**Problem requirements:**
For this exercise, copy exactly the lines below from the one with "H56F beside target residues S13 to P17." through the one with "Model: The pair" and leave out the pictures.

**Materials provided:**
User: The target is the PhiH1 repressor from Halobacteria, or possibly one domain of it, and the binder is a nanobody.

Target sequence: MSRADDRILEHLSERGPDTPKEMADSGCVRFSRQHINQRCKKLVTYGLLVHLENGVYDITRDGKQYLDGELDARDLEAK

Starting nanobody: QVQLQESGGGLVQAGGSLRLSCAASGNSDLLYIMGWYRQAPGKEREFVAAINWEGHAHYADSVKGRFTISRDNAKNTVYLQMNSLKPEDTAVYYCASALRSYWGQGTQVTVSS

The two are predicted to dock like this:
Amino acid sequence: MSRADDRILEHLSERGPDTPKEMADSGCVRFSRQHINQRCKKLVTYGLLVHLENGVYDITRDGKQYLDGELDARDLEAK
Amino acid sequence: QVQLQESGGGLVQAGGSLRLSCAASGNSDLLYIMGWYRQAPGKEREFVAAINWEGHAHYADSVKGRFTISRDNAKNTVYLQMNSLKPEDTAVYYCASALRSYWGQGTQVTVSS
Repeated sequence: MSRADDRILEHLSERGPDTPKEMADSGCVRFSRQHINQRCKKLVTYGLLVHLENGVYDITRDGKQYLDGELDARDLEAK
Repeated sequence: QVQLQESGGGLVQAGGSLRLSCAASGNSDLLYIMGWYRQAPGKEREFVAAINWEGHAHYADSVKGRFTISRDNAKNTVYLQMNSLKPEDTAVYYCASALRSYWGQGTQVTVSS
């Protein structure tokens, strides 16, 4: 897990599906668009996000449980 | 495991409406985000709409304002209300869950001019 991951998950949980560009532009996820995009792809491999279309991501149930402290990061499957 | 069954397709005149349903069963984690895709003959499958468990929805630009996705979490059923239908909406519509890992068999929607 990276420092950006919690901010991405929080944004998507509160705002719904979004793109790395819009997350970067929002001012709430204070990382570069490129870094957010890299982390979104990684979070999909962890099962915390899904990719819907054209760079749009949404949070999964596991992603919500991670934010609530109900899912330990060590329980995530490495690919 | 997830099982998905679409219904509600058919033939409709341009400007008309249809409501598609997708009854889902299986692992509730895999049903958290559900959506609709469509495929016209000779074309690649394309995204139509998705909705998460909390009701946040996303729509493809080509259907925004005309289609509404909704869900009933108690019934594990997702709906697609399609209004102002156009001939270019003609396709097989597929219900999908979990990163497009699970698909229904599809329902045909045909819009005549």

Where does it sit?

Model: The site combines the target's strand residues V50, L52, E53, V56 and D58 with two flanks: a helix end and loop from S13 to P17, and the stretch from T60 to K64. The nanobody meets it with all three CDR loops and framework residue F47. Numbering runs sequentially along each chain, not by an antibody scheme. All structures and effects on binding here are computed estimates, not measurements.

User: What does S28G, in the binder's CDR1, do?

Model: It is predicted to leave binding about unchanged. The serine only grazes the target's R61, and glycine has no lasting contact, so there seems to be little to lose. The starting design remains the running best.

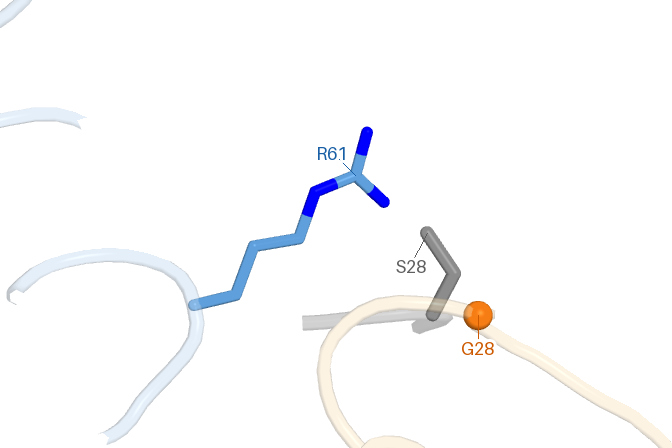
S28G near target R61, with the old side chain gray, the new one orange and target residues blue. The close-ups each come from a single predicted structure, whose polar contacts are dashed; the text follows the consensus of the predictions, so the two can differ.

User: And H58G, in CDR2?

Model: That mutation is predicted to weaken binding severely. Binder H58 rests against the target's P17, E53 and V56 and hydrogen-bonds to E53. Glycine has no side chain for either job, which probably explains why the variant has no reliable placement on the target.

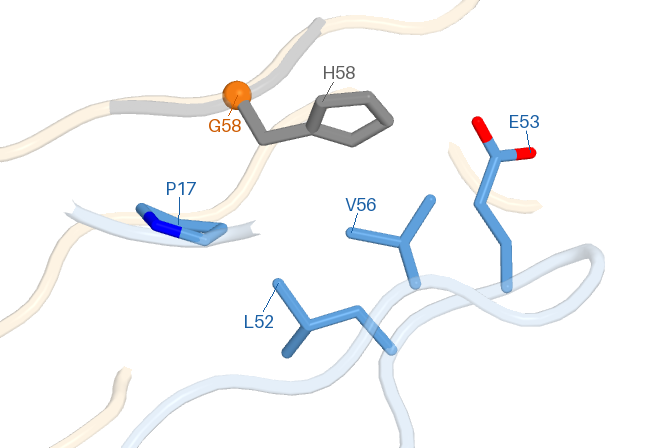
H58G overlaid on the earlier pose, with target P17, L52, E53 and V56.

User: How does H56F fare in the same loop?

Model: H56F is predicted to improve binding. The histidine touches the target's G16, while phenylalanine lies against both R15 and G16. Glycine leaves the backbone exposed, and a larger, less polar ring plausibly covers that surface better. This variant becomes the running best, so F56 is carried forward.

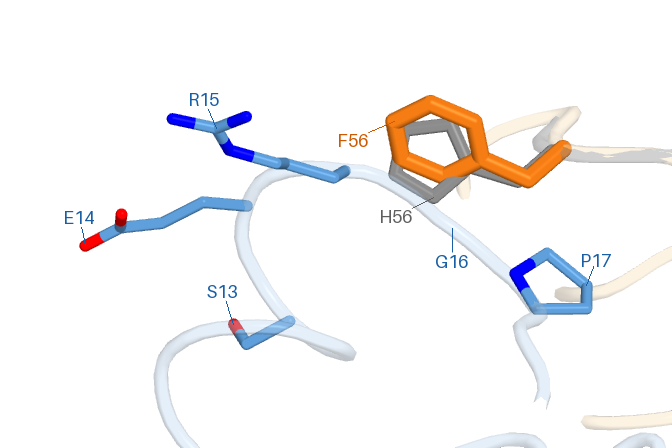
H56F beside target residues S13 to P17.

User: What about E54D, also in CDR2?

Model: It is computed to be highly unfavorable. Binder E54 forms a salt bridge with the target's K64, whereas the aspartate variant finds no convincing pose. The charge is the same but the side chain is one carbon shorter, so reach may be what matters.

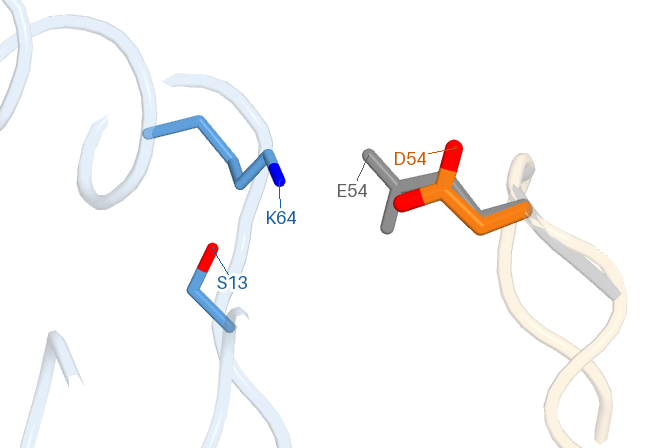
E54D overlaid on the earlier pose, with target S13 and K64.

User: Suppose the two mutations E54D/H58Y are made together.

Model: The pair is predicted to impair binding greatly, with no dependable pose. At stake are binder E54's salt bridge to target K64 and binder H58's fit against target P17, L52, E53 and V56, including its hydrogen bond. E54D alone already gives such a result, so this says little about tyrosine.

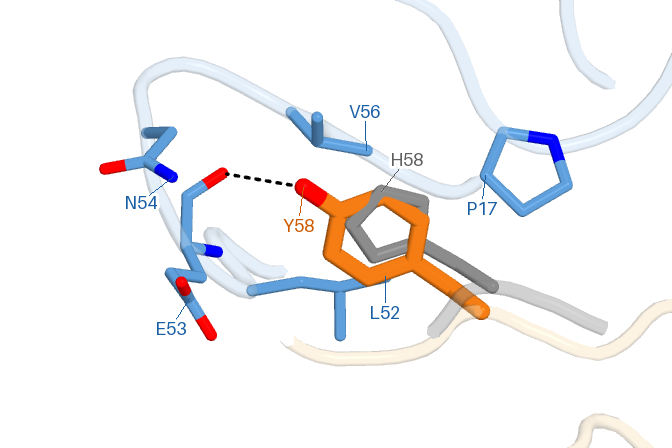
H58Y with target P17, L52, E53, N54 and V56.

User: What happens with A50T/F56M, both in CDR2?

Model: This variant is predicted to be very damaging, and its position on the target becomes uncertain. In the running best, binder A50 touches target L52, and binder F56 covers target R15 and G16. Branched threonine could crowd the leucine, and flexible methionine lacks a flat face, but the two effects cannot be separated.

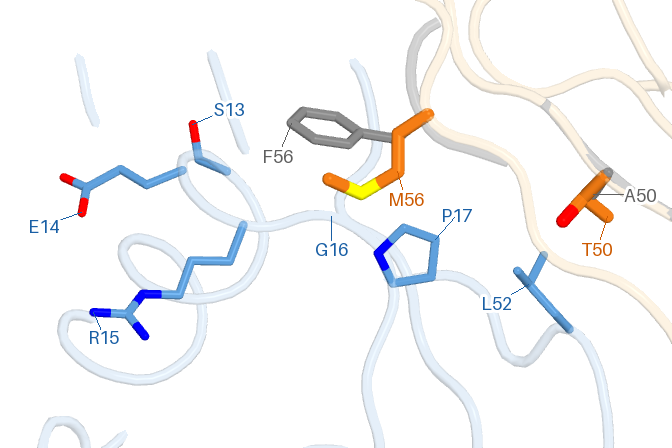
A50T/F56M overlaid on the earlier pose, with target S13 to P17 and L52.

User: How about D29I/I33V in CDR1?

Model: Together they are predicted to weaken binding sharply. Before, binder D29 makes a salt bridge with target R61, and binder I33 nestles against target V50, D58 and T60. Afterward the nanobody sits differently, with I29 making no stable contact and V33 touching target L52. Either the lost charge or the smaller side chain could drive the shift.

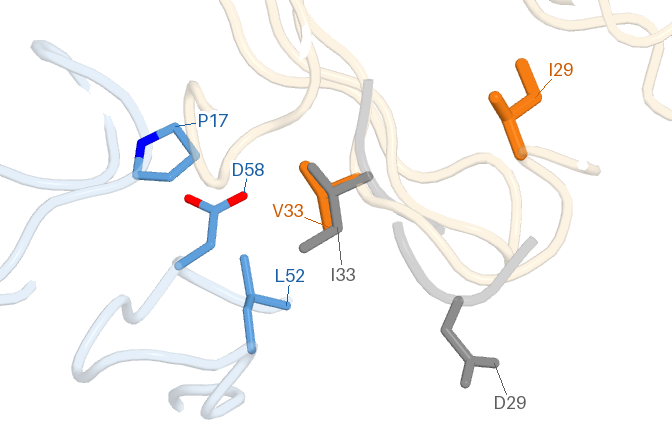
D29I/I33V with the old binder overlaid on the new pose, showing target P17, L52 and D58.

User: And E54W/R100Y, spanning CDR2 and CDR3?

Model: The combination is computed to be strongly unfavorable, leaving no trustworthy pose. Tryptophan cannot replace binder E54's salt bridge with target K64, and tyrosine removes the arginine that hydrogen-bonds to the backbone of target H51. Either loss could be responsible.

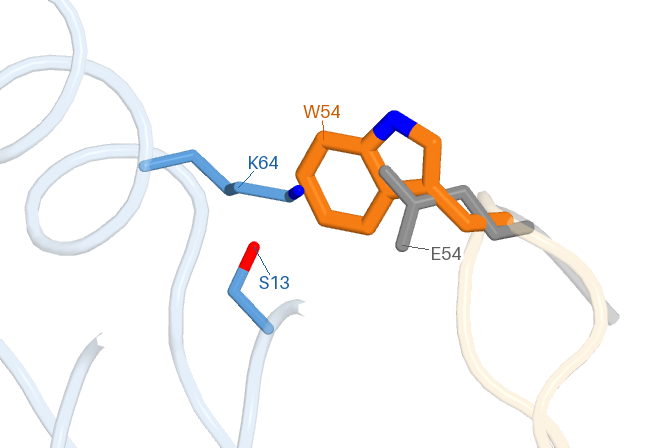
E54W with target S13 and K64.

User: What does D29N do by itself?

**Solution to this exercise:**
H56F beside target residues S13 to P17.

User: What about E54D, also in CDR2?

Model: It is computed to be highly unfavorable. Binder E54 forms a salt bridge with the target's K64, whereas the aspartate variant finds no convincing pose. The charge is the same but the side chain is one carbon shorter, so reach may be what matters.

E54D overlaid on the earlier pose, with target S13 and K64.

User: Suppose the two mutations E54D/H58Y are made together.

Model: The pair is predicted to impair binding greatly, with no dependable pose. At stake are binder E54's salt bridge to target K64 and binder H58's fit against target P17, L52, E53 and V56, including its hydrogen bond. E54D alone already gives such a result, so this says little about tyrosine.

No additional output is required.